Last year, she also worked with Unite Here Local 11 to help union members who were furloughed due to the pandemic file claims for unemployment insurance.
“I was first introduced to Unite Here Local 11 in 2019 during a Student Coalition Against Labor Exploitation (SCALE) club meeting. After that campaign, I wanted to continue to fight for worker justice on our campus, and became more involved with supporting food service workers in securing a fair contract with livable wages and benefits.”
In that same year, Amit learned about the built environment of border cities on the Associated Students of Planning and Development’s Urban Crawl to Tijuana. Her international adventures continued in Spreyer, Germany, where she participated in the “Price on the Rhine” study abroad program with students of varying degree levels that summer.
“Interacting with graduate students and learning alongside them was really difficult for me, but I think I also learned a lot from them and engaged in conversations that I wouldn’t otherwise engage in,” Amit said.
But the most challenging thing? Selecting a senior thesis topic. She settled on studying the discourse around decriminalizing sex work in New York City and evaluating how different social actors (e.g., journalists, policy makers and advocacy organizations) as well as sex workers themselves talk about the topic.

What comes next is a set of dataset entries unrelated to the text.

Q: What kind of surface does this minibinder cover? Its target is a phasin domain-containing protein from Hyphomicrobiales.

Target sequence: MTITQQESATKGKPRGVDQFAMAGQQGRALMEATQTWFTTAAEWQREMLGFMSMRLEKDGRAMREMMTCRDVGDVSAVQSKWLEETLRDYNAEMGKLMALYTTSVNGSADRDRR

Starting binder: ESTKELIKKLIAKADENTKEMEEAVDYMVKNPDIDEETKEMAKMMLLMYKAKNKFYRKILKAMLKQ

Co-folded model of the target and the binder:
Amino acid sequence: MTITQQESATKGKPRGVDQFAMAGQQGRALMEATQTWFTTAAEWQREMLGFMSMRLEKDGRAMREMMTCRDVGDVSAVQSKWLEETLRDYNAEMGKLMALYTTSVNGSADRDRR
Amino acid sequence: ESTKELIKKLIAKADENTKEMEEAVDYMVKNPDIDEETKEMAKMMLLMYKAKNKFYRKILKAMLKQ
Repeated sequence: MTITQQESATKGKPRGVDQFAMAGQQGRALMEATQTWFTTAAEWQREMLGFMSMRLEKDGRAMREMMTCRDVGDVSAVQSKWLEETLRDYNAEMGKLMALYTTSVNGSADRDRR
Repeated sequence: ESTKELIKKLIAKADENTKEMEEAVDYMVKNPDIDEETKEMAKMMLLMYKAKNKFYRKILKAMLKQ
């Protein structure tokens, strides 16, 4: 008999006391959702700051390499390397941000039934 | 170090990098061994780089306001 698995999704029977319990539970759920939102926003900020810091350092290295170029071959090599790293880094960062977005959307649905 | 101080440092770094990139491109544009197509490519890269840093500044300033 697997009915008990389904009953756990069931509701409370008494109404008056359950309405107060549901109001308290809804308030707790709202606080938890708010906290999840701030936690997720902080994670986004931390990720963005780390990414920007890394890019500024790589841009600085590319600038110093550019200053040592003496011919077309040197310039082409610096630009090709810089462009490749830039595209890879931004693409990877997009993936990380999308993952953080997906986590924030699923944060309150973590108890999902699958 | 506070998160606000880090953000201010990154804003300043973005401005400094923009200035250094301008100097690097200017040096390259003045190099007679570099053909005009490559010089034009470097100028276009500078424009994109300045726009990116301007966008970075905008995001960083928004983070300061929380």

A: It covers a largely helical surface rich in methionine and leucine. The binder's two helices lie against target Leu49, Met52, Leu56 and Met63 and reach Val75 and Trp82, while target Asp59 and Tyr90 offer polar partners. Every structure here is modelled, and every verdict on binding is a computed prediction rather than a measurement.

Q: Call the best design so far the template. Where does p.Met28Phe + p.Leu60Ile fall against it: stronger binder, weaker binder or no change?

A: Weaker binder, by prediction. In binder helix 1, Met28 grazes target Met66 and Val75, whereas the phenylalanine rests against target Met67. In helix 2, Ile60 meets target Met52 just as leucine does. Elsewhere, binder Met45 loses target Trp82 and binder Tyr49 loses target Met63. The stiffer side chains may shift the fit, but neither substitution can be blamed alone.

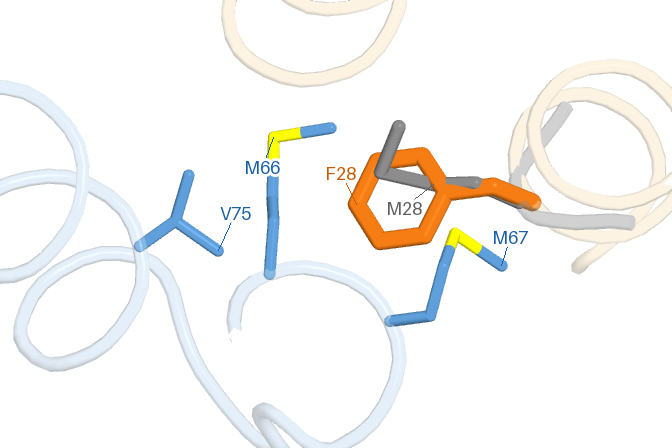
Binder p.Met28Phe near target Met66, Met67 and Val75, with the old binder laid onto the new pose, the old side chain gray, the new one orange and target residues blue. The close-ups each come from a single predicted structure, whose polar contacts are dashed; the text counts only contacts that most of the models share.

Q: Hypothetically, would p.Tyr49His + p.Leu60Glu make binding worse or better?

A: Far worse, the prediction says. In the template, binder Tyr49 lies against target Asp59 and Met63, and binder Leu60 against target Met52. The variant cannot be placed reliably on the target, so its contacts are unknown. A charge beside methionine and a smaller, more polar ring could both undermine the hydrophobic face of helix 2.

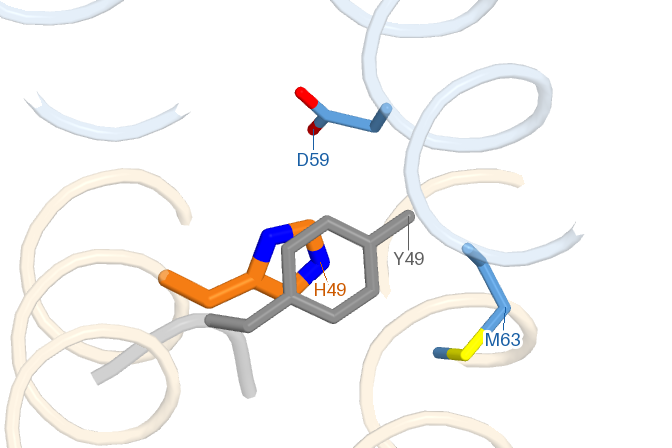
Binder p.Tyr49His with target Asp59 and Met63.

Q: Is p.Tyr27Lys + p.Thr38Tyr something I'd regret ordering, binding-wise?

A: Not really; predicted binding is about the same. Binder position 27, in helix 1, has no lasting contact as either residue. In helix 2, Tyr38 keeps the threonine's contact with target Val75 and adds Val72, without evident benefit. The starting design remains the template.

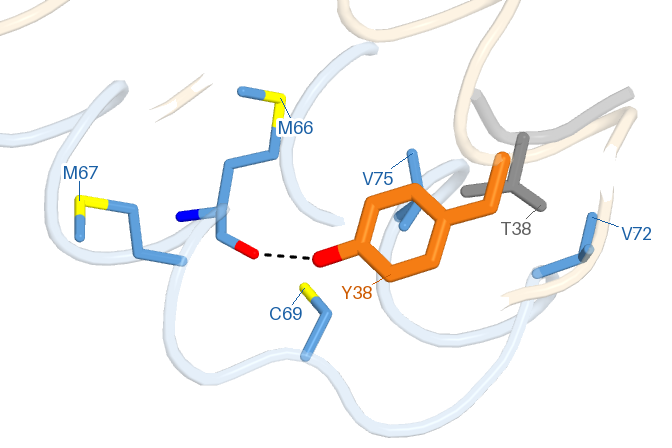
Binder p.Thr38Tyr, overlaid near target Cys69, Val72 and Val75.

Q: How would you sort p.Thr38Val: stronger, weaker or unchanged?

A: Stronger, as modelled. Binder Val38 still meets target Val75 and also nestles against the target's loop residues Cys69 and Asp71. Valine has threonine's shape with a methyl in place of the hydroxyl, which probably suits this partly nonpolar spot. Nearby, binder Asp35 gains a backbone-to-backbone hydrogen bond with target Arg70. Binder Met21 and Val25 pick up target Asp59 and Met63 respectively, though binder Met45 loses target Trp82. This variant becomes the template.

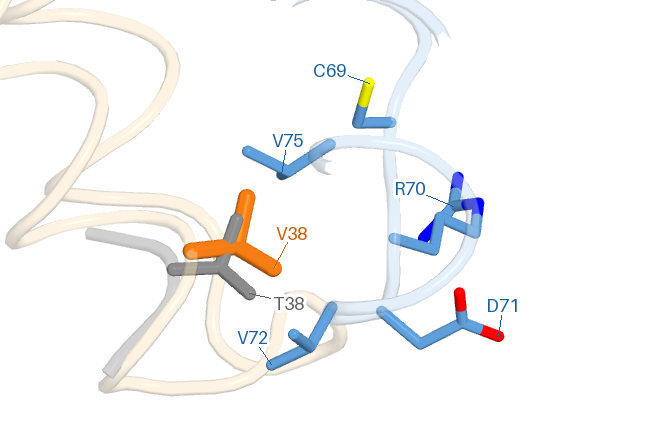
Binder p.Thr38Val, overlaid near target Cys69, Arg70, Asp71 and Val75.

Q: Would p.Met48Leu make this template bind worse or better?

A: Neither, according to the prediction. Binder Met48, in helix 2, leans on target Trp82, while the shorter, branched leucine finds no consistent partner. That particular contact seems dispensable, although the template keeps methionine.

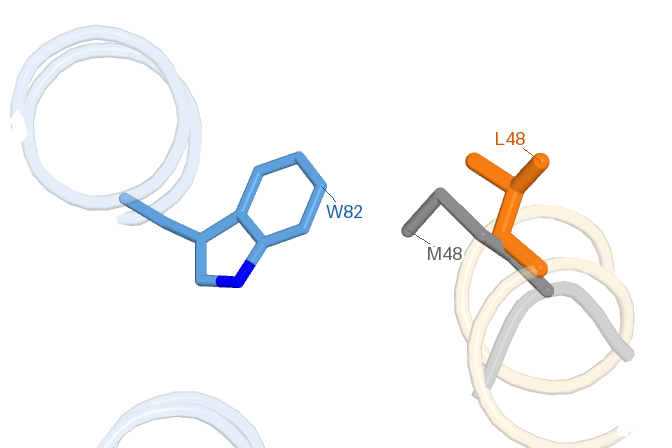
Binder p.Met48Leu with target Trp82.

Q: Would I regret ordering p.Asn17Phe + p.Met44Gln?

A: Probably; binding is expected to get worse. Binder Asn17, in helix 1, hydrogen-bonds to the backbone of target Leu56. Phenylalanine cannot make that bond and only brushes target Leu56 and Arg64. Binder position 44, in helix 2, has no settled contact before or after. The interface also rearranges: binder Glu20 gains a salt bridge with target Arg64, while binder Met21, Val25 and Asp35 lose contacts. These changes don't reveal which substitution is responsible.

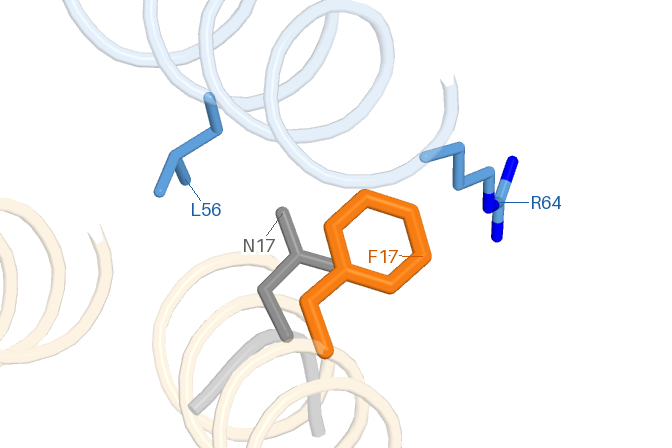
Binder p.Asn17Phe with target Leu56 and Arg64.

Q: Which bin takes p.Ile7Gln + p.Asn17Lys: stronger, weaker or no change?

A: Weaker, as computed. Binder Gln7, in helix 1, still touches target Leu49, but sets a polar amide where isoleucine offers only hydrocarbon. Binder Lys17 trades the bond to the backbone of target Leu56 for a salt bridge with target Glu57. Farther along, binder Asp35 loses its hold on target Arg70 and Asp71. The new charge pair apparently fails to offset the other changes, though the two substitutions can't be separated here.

“If I’m doing even a little bit to shift the conversation around sex work in a way that focuses more on labor rights and human rights than policing and morality, then it’s all worth it,” Amit said.
It’s clear that her drive to make a difference is not slowing down. While many graduating students dread being asked about their next steps after commencement, Amit already understands something others can take years to realize: the world is an unpredictable place and career paths change.
“I’m OK and happy with that,” Amit said. “I don’t really dream of a job. I dream more of just a world that is more equitable and communities that are getting what they need. Grad school is definitely on the horizon, but I’m not quite sure what I’ll study yet.”
As she sets her sights on her next steps, she recalled the advice her advisor, Professor Lisa Schweitzer, shared: the sole goal is to learn, and to not impart any harm on the communities you are examining. Of all the things she learned at Price, Amit says that this – gaining the ability to truly understand a community’s needs – may have been the most useful.
“No matter how much education you receive on a topic, you’ll never be as much of an expert on something as someone else with lived experience,” Amit said. “And I think that was really an invaluable lesson that moved a lot of us farther away from, I think, a harmful savior-rescue mentality when it comes to policy creation that education can sometimes impart on people.”